• Exercise objective:
Extract the line that contains "Yes, predicted binding" and every line after it through the end of the records below, exactly as written, leaving out any pictures.

· · ·

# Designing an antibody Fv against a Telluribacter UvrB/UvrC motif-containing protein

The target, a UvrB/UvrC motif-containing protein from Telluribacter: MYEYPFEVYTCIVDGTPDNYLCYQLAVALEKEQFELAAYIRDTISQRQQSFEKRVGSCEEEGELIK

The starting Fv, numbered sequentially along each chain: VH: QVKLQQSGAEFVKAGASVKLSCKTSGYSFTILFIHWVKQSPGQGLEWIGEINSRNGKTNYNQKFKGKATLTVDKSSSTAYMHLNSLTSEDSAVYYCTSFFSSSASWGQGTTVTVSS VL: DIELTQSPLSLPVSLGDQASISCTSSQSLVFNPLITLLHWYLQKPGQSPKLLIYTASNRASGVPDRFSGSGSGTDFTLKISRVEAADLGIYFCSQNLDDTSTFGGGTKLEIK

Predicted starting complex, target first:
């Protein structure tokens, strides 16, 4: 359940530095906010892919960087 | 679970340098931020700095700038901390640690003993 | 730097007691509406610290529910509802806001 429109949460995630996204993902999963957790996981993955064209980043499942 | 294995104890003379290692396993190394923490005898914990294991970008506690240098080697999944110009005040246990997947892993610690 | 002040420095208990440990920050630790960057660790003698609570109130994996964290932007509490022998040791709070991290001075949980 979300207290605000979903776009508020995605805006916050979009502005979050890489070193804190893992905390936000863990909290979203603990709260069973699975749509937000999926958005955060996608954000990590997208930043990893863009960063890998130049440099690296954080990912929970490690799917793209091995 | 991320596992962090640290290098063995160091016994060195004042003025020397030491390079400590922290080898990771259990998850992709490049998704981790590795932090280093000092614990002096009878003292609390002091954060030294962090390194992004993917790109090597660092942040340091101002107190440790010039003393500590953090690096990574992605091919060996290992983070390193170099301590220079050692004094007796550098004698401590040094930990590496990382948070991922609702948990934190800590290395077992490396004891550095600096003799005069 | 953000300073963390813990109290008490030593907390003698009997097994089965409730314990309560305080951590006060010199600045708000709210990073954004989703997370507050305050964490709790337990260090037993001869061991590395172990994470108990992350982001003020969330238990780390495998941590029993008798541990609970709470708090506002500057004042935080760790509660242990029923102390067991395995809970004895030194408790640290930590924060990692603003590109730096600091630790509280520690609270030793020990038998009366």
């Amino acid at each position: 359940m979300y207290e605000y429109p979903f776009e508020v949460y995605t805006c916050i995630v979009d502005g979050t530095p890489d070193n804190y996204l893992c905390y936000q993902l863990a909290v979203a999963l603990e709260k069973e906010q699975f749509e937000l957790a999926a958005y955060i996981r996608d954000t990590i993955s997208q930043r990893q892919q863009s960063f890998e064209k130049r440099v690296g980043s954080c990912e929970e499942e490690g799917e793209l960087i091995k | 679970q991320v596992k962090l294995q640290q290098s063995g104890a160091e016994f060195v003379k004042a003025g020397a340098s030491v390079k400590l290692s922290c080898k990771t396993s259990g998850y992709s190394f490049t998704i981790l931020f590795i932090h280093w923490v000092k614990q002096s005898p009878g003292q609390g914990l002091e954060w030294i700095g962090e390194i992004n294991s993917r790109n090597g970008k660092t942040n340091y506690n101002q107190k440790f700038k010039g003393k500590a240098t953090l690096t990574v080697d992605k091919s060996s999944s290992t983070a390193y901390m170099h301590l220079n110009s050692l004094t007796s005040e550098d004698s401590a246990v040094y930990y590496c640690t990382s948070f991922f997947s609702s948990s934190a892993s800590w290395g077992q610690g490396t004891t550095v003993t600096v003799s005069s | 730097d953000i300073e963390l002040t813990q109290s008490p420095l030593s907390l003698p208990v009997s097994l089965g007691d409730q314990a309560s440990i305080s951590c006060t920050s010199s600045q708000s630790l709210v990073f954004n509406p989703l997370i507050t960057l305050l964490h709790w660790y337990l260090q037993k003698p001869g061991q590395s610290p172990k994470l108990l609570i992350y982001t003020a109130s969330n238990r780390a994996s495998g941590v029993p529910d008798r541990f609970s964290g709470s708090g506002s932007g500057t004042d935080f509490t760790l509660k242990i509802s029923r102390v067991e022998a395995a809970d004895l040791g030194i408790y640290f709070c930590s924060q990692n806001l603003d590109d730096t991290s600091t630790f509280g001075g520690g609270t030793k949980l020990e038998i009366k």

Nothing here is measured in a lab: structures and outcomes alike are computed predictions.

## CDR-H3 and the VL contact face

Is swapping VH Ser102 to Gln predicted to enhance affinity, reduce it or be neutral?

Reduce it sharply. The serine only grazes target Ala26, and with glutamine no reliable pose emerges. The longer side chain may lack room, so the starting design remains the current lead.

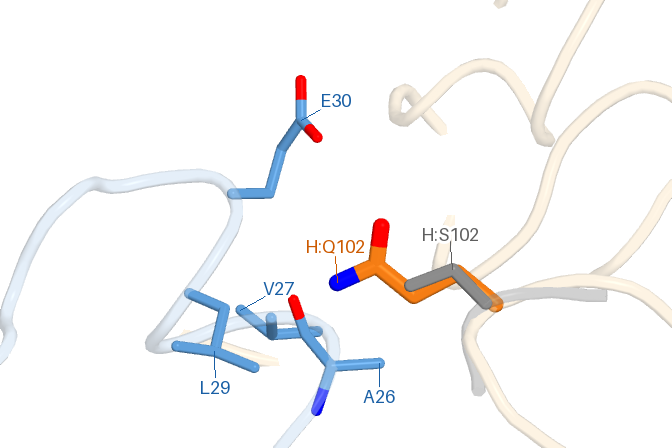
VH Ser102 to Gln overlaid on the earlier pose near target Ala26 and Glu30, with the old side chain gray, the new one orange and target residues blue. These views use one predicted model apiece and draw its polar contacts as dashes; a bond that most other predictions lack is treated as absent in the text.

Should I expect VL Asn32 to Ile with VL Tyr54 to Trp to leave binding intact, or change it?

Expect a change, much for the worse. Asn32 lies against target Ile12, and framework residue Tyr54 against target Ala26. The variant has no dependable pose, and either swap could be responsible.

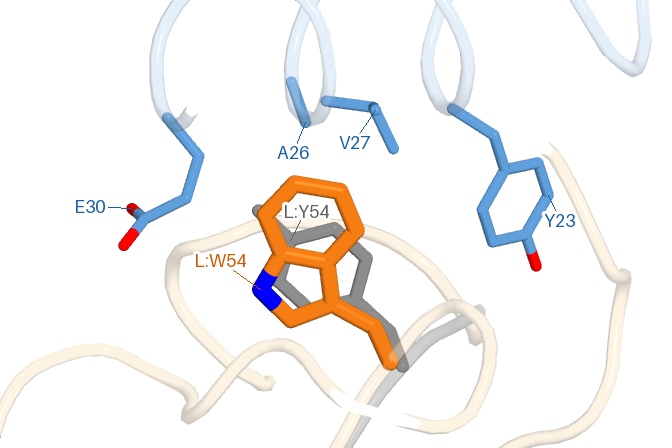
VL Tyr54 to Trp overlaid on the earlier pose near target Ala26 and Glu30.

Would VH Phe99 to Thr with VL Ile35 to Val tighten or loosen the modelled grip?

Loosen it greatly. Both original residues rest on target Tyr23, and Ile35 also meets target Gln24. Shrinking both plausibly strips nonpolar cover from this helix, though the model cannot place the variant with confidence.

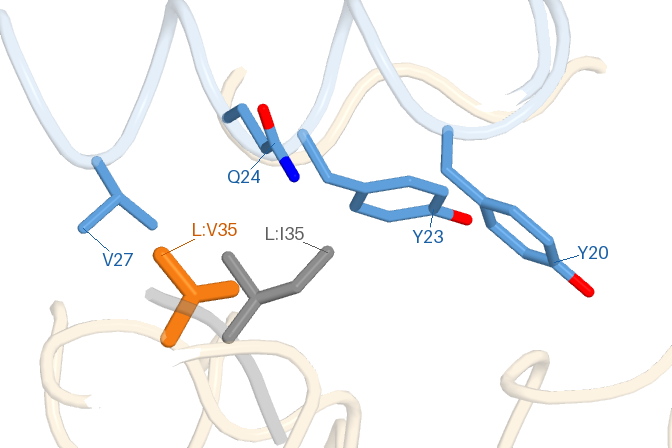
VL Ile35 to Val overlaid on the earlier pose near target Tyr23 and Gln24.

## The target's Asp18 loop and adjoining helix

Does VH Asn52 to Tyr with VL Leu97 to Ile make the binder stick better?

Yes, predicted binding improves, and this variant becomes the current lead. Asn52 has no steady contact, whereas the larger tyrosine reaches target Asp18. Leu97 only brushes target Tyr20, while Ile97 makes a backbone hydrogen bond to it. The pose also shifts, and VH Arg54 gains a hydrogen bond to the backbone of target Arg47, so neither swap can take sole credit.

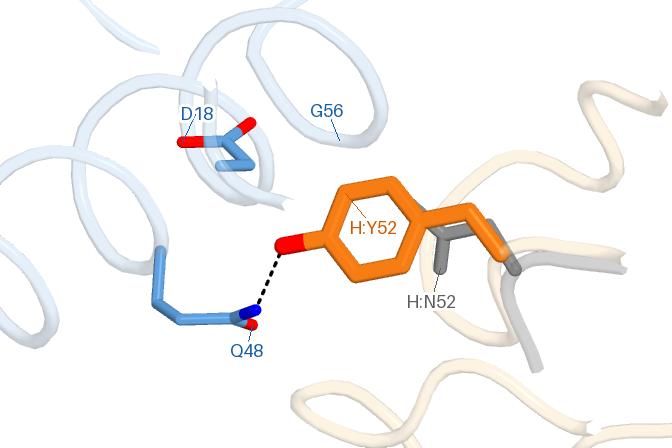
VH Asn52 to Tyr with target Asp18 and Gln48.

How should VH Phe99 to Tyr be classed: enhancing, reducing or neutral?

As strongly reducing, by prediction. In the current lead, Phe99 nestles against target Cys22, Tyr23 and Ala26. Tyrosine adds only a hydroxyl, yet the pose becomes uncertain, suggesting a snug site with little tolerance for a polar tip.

· · ·

• Exercise answer:
Yes, predicted binding improves, and this variant becomes the current lead. Asn52 has no steady contact, whereas the larger tyrosine reaches target Asp18. Leu97 only brushes target Tyr20, while Ile97 makes a backbone hydrogen bond to it. The pose also shifts, and VH Arg54 gains a hydrogen bond to the backbone of target Arg47, so neither swap can take sole credit.

VH Asn52 to Tyr with target Asp18 and Gln48.

How should VH Phe99 to Tyr be classed: enhancing, reducing or neutral?

As strongly reducing, by prediction. In the current lead, Phe99 nestles against target Cys22, Tyr23 and Ala26. Tyrosine adds only a hydroxyl, yet the pose becomes uncertain, suggesting a snug site with little tolerance for a polar tip.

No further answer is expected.